(The records begins)

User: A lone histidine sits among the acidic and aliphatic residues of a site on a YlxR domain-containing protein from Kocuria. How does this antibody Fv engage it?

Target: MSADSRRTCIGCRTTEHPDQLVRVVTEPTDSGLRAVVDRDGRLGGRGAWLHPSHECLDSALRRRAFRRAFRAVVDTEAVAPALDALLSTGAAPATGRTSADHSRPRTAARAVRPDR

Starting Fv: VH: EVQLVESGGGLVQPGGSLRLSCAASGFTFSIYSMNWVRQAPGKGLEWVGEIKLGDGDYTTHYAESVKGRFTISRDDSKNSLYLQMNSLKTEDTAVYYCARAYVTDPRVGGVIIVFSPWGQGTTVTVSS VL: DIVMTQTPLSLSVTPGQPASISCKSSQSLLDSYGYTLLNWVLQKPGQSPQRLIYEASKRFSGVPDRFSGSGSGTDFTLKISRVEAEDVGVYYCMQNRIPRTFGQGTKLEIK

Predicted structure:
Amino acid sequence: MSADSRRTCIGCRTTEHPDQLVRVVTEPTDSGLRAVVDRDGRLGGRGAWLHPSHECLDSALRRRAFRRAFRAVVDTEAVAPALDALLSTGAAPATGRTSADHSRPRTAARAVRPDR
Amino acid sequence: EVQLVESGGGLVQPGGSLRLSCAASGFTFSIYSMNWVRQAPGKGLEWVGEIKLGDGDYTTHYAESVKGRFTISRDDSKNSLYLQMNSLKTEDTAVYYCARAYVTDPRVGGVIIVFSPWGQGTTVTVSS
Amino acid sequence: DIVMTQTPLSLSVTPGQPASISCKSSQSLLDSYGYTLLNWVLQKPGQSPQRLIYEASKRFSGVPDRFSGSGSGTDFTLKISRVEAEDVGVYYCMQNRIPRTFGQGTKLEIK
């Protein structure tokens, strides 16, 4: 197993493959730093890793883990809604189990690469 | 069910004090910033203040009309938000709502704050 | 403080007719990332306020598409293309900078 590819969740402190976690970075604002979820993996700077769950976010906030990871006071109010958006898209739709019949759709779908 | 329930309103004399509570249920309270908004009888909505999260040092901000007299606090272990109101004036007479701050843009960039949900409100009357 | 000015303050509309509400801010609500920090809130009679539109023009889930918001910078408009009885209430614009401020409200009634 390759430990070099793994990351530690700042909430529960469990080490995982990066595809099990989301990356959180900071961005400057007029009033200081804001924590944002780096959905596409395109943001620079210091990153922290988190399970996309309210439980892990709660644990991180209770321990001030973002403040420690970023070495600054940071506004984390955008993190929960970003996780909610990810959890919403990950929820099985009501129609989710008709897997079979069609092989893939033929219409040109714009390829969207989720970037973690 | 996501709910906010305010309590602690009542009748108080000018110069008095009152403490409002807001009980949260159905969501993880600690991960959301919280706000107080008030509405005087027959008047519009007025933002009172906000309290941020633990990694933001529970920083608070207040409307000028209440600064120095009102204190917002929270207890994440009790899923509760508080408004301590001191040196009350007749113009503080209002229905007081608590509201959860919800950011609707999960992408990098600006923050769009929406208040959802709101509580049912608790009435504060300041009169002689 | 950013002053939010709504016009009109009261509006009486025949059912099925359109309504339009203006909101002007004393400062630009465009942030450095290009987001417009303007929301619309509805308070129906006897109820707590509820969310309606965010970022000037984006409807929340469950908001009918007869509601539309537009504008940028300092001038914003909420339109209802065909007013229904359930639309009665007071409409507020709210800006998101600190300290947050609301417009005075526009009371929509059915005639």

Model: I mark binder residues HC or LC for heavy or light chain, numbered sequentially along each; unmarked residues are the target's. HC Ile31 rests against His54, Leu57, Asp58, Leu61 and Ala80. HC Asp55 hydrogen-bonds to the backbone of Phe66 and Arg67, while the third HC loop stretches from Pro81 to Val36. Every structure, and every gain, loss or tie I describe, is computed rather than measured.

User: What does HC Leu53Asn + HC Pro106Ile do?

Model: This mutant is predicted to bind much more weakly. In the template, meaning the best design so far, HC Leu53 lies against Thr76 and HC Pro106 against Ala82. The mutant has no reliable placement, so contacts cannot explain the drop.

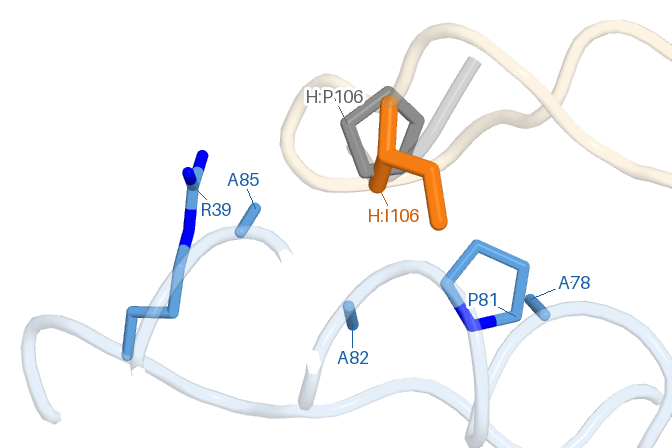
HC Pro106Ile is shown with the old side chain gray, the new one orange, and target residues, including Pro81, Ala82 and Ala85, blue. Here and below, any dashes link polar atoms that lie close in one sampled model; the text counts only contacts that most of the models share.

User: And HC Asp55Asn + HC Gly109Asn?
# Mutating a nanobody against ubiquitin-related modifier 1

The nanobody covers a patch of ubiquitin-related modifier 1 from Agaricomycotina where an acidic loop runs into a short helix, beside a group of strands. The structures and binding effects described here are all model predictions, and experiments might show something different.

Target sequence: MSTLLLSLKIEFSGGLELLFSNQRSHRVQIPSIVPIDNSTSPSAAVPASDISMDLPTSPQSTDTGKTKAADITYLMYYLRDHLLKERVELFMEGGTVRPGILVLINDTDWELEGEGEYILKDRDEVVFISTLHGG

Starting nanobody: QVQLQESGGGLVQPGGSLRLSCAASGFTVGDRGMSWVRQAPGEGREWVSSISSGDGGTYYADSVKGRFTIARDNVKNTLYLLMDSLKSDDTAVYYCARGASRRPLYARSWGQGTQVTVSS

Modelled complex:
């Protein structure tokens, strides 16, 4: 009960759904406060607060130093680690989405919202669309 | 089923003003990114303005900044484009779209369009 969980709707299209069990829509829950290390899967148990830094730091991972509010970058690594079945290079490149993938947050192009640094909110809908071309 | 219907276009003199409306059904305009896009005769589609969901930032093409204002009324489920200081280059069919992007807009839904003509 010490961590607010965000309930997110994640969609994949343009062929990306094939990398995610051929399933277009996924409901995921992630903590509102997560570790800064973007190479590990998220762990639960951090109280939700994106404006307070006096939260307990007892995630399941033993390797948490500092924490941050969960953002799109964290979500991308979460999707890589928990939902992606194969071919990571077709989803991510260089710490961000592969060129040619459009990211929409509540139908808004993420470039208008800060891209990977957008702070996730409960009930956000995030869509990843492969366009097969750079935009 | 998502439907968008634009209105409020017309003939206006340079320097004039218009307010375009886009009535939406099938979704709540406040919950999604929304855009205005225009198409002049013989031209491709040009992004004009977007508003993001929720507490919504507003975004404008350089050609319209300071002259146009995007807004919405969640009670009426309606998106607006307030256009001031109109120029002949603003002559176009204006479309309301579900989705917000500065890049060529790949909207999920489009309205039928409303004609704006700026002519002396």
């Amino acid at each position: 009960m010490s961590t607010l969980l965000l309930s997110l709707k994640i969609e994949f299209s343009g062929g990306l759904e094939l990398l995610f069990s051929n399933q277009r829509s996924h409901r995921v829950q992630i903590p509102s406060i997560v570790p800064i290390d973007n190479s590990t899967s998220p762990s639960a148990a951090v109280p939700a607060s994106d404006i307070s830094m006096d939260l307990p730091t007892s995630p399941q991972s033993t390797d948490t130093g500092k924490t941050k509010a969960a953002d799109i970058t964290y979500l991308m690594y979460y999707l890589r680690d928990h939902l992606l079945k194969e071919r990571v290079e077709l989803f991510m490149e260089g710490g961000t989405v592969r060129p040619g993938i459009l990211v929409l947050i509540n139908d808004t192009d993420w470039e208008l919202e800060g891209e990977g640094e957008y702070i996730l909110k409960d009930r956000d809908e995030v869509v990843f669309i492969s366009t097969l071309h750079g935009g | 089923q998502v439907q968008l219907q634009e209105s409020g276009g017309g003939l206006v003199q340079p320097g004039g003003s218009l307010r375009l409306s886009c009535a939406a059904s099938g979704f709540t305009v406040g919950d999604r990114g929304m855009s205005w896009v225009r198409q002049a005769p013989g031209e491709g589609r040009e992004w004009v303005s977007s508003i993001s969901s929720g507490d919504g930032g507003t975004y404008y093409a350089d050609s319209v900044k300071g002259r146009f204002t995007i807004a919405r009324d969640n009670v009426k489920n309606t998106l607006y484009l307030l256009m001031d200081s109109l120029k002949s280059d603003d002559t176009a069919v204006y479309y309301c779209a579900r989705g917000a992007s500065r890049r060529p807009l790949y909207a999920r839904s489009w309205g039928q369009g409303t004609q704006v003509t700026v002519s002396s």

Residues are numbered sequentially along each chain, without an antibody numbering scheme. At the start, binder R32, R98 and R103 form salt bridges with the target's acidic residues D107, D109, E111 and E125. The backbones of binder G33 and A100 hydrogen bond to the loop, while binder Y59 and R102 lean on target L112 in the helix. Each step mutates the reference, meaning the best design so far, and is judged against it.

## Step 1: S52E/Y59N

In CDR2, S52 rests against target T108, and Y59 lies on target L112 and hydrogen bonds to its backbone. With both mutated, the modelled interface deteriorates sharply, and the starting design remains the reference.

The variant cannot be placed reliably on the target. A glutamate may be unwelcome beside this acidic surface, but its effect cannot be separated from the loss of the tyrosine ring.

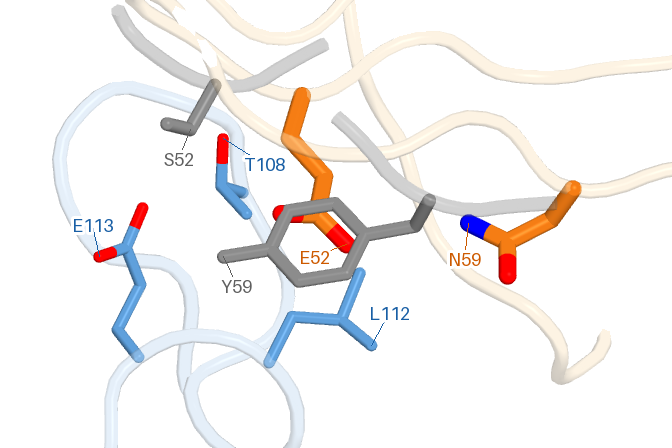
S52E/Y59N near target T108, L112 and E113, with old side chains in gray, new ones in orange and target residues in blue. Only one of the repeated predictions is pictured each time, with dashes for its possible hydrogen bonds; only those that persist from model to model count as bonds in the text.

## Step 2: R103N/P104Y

(The records ends)

Problem statement:
Lines in the material above that include the string "predictions" should be listed.

Final answer:
The nanobody covers a patch of ubiquitin-related modifier 1 from Agaricomycotina where an acidic loop runs into a short helix, beside a group of strands. The structures and binding effects described here are all model predictions, and experiments might show something different.
S52E/Y59N near target T108, L112 and E113, with old side chains in gray, new ones in orange and target residues in blue. Only one of the repeated predictions is pictured each time, with dashes for its possible hydrogen bonds; only those that persist from model to model count as bonds in the text.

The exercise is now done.